> [Work required]: Beginning with the first line, transcribe the entries below exactly through the line containing "This is the", inclusive.

*** Records

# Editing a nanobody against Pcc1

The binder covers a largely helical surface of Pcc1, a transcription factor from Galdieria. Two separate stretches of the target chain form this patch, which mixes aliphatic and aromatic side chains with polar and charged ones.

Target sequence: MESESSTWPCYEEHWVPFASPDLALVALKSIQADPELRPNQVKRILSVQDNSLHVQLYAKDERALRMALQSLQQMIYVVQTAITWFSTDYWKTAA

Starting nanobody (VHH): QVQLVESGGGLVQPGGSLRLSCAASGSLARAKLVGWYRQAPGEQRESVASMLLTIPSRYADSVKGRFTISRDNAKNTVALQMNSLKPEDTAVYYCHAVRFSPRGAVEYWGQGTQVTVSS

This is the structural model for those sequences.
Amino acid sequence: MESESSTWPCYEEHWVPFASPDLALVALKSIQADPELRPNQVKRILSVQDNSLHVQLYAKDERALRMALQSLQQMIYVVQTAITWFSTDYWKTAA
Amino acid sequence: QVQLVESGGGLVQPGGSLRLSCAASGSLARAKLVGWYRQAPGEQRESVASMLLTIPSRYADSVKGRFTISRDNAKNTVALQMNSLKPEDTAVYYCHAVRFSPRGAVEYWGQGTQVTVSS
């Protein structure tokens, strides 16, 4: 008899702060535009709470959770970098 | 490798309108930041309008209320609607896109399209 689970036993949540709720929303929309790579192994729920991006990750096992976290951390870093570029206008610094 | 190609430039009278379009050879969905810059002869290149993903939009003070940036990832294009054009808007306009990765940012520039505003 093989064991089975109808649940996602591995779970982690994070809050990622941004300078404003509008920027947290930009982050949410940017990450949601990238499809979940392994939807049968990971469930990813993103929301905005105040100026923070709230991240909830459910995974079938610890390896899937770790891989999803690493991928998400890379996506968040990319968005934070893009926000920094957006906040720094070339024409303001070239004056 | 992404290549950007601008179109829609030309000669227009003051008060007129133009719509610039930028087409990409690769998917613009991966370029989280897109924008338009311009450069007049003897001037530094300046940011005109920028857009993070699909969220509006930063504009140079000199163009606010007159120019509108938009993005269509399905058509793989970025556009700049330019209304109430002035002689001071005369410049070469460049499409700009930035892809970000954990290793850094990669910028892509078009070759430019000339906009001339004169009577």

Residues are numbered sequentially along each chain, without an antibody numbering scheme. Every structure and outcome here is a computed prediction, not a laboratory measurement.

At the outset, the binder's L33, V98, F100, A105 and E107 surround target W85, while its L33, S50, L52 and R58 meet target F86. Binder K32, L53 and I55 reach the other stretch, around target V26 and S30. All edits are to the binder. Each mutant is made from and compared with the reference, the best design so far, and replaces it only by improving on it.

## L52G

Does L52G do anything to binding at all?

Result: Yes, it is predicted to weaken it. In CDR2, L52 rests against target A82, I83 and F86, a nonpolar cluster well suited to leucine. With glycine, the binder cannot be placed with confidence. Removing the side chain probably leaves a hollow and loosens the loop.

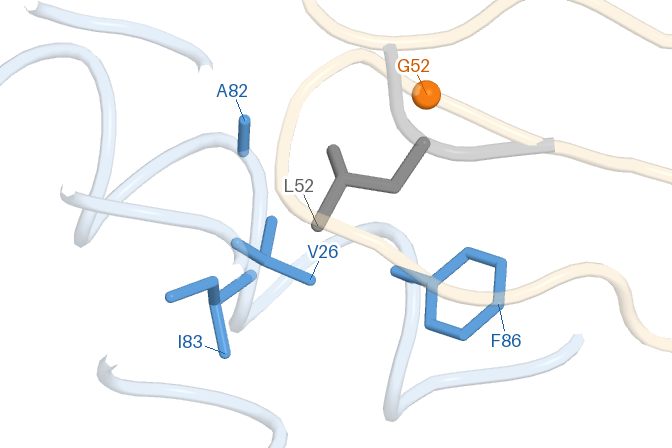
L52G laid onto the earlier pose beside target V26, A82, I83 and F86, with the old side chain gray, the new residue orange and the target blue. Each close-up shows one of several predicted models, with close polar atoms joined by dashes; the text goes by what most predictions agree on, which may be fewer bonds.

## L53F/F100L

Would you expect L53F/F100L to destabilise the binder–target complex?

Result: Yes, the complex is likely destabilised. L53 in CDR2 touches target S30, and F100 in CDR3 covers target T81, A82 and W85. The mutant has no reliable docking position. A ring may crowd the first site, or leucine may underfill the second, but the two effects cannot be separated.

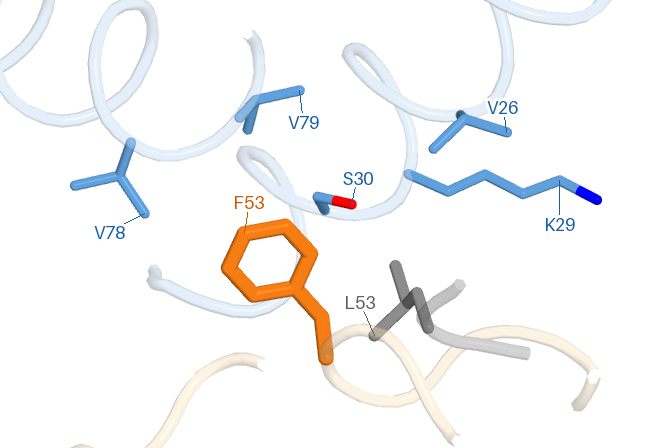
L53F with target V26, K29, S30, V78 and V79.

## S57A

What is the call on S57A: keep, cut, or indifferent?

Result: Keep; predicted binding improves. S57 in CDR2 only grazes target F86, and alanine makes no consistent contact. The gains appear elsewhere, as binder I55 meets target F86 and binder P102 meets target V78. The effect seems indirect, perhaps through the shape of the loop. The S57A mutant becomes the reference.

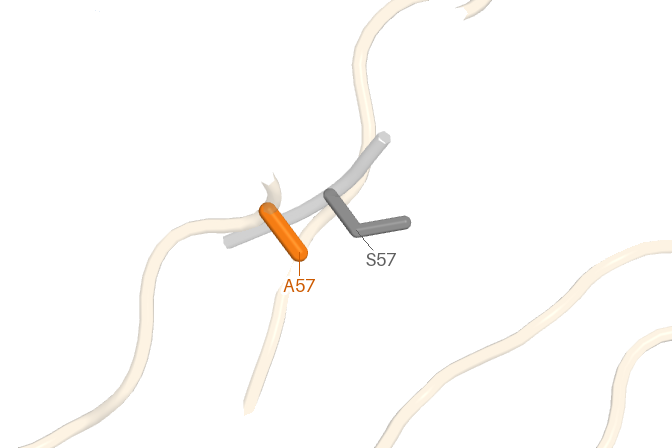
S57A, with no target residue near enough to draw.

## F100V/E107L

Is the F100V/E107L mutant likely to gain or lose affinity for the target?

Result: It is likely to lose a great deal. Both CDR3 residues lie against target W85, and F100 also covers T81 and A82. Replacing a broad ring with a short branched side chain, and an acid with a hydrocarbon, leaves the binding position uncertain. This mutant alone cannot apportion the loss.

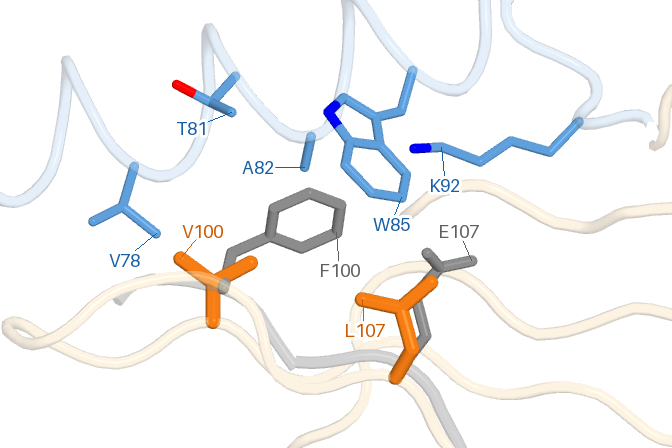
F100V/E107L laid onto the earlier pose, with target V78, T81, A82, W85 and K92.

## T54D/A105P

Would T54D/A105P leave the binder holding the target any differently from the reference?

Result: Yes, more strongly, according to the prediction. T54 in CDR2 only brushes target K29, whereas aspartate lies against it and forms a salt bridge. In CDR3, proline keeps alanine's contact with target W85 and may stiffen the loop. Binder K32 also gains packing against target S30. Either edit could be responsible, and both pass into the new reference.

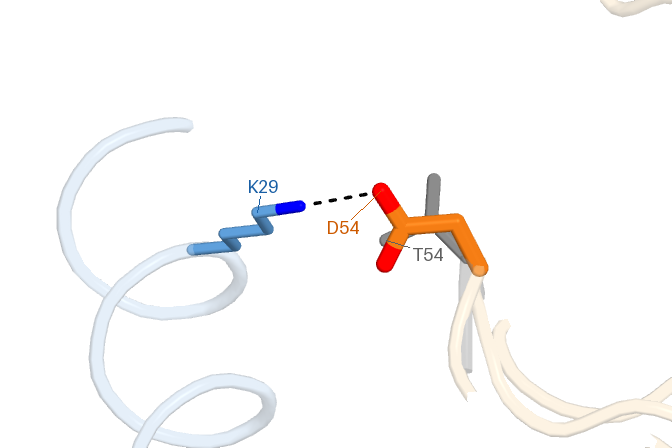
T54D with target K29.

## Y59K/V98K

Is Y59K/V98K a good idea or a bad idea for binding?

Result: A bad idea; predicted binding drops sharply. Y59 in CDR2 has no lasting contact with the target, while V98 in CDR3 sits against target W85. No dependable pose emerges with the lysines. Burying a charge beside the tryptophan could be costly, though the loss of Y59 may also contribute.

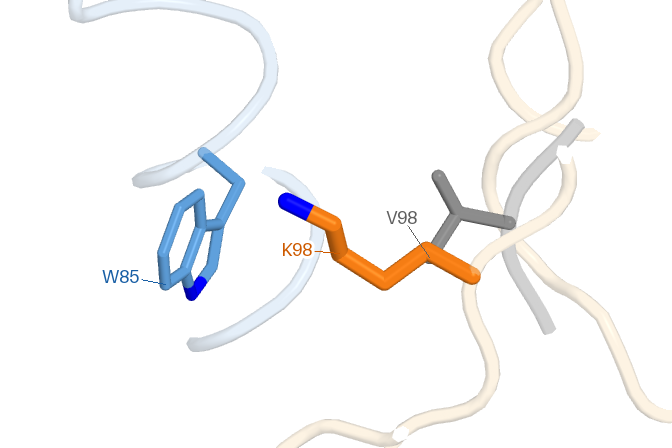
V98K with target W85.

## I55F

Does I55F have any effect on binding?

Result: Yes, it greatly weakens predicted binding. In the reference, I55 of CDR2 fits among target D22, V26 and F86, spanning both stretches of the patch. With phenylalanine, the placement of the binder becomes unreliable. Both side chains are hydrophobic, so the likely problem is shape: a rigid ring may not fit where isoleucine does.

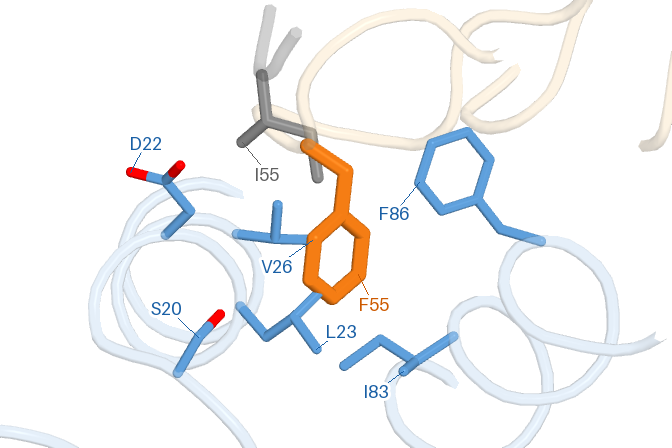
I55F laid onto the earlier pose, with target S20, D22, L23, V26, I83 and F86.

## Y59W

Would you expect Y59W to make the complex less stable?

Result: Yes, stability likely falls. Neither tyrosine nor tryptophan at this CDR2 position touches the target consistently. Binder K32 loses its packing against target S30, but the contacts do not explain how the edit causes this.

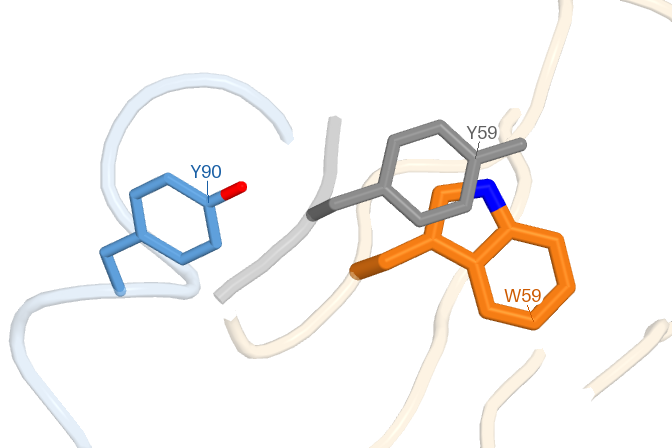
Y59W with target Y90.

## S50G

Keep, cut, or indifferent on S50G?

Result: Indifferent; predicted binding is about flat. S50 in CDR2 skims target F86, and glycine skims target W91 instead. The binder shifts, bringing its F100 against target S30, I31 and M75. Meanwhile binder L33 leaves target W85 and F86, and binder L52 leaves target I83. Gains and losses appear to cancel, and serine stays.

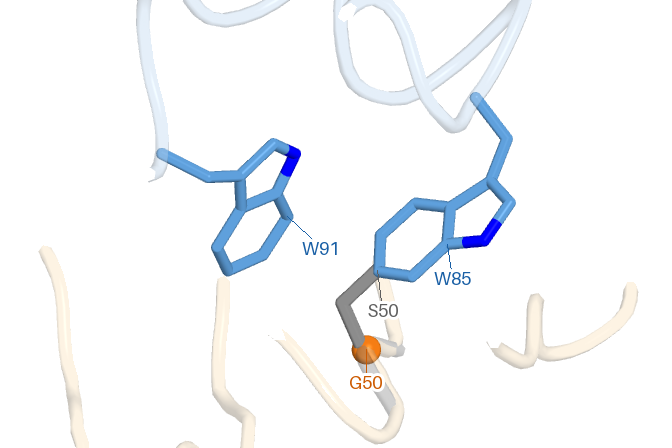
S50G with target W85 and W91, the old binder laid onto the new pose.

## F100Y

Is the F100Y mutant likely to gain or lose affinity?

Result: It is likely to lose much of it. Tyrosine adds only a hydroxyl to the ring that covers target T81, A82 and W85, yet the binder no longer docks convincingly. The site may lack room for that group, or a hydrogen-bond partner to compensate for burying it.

******

> [Output of the task]:
# Editing a nanobody against Pcc1

The binder covers a largely helical surface of Pcc1, a transcription factor from Galdieria. Two separate stretches of the target chain form this patch, which mixes aliphatic and aromatic side chains with polar and charged ones.

Target sequence: MESESSTWPCYEEHWVPFASPDLALVALKSIQADPELRPNQVKRILSVQDNSLHVQLYAKDERALRMALQSLQQMIYVVQTAITWFSTDYWKTAA

Starting nanobody (VHH): QVQLVESGGGLVQPGGSLRLSCAASGSLARAKLVGWYRQAPGEQRESVASMLLTIPSRYADSVKGRFTISRDNAKNTVALQMNSLKPEDTAVYYCHAVRFSPRGAVEYWGQGTQVTVSS

This is the structural model for those sequences.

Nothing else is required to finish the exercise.